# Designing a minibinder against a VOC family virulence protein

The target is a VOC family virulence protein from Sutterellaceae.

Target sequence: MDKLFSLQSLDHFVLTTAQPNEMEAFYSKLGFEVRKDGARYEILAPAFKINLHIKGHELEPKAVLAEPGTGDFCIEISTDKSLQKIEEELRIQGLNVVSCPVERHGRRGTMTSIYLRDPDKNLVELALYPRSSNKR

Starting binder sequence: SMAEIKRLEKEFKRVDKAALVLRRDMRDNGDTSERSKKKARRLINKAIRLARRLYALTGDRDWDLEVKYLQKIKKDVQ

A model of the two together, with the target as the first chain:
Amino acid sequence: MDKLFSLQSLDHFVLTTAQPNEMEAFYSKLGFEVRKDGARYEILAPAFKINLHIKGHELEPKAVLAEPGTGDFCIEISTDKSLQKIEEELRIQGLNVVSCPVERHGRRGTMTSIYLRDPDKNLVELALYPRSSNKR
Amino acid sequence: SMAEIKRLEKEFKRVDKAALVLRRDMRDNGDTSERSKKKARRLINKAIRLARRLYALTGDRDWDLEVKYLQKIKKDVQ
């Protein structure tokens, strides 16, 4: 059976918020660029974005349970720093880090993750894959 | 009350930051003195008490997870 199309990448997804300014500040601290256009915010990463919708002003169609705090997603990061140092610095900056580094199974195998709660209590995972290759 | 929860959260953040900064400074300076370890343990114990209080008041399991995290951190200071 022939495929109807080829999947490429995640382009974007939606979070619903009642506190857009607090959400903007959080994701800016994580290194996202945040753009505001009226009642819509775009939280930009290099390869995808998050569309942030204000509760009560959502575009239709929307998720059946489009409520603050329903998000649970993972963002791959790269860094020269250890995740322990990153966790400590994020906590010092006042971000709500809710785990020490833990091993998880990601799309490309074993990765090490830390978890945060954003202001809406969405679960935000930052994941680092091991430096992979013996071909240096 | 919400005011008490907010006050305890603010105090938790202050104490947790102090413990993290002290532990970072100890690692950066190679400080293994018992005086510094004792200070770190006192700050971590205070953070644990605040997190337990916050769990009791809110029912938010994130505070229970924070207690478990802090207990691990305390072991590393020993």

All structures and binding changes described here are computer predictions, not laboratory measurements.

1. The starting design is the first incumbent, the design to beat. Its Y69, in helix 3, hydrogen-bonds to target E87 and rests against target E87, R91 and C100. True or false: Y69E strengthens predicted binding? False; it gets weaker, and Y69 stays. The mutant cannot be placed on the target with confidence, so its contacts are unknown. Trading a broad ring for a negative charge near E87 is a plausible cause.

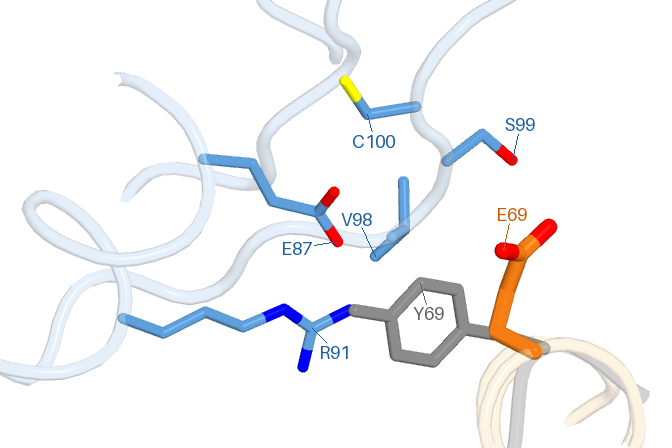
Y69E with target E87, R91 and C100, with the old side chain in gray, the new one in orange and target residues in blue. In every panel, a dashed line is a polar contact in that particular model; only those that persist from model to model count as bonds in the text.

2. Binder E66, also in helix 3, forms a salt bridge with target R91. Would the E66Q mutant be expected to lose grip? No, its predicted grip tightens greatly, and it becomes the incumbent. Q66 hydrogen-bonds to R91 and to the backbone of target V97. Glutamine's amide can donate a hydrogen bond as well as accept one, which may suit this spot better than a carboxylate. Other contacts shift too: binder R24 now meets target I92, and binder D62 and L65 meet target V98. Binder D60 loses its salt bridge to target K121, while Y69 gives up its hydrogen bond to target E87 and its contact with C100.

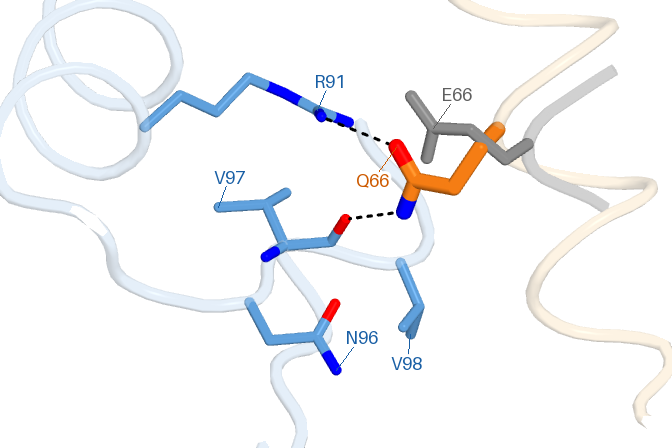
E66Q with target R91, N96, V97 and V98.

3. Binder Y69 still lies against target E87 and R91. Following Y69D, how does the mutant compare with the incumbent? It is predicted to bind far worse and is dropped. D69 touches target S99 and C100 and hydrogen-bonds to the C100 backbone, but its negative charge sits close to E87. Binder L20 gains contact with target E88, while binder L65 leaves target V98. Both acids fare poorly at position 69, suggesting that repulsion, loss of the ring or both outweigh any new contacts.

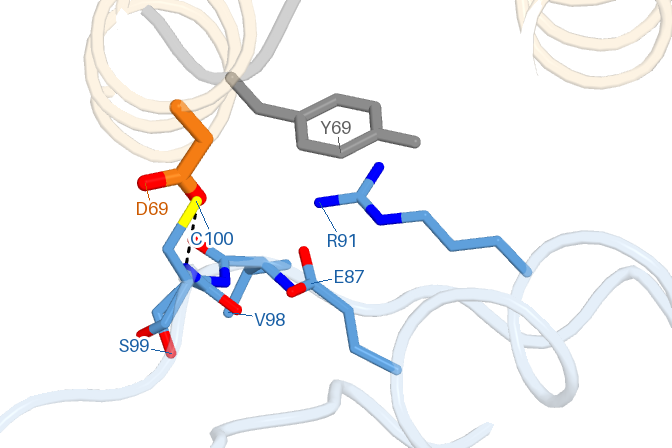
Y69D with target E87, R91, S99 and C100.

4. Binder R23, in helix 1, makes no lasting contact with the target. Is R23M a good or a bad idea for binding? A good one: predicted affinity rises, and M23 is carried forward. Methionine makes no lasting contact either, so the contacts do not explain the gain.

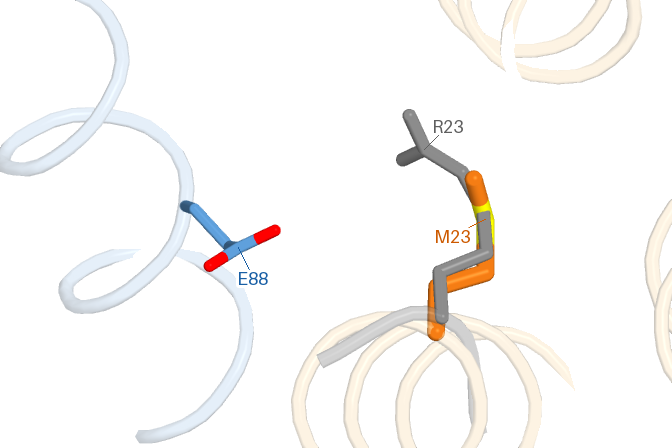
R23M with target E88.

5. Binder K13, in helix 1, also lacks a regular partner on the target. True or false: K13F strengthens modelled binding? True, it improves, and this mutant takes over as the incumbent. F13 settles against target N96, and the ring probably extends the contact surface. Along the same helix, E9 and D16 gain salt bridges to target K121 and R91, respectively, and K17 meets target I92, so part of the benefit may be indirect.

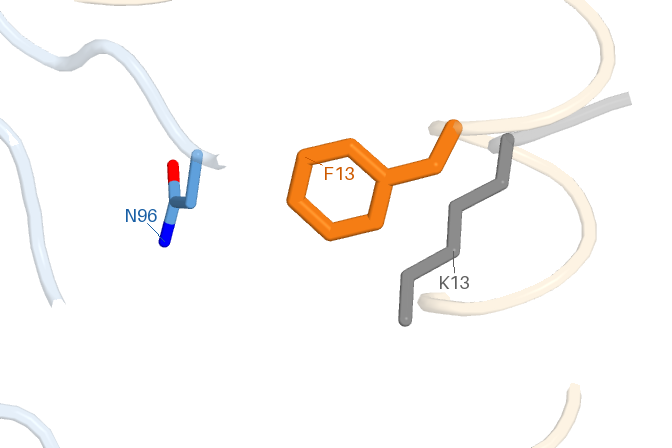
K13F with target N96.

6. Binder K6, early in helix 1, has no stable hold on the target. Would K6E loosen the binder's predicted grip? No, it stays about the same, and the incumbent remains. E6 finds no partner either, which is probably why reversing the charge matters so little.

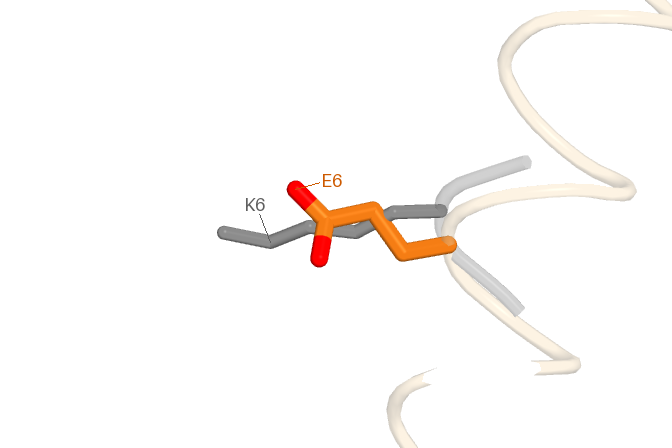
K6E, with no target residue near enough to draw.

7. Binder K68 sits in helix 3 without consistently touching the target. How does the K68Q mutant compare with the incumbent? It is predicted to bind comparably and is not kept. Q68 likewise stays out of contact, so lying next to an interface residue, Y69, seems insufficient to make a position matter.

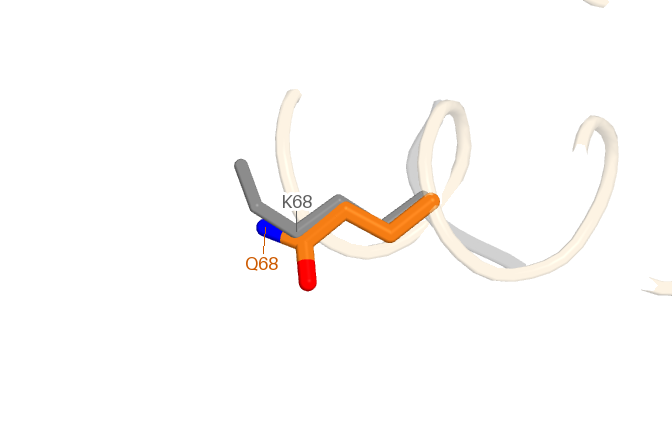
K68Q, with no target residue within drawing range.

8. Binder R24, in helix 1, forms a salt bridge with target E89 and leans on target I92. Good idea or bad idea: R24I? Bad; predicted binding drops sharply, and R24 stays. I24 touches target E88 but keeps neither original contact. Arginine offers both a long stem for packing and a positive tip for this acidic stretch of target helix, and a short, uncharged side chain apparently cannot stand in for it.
# # # # #
From the line with "Y69E with target" up to and including the line with "E66Q with target R91, N96, V97 and V98." above, retype every line exactly and nothing more; leave out the pictures.

Y69E with target E87, R91 and C100, with the old side chain in gray, the new one in orange and target residues in blue. In every panel, a dashed line is a polar contact in that particular model; only those that persist from model to model count as bonds in the text.

2. Binder E66, also in helix 3, forms a salt bridge with target R91. Would the E66Q mutant be expected to lose grip? No, its predicted grip tightens greatly, and it becomes the incumbent. Q66 hydrogen-bonds to R91 and to the backbone of target V97. Glutamine's amide can donate a hydrogen bond as well as accept one, which may suit this spot better than a carboxylate. Other contacts shift too: binder R24 now meets target I92, and binder D62 and L65 meet target V98. Binder D60 loses its salt bridge to target K121, while Y69 gives up its hydrogen bond to target E87 and its contact with C100.

E66Q with target R91, N96, V97 and V98.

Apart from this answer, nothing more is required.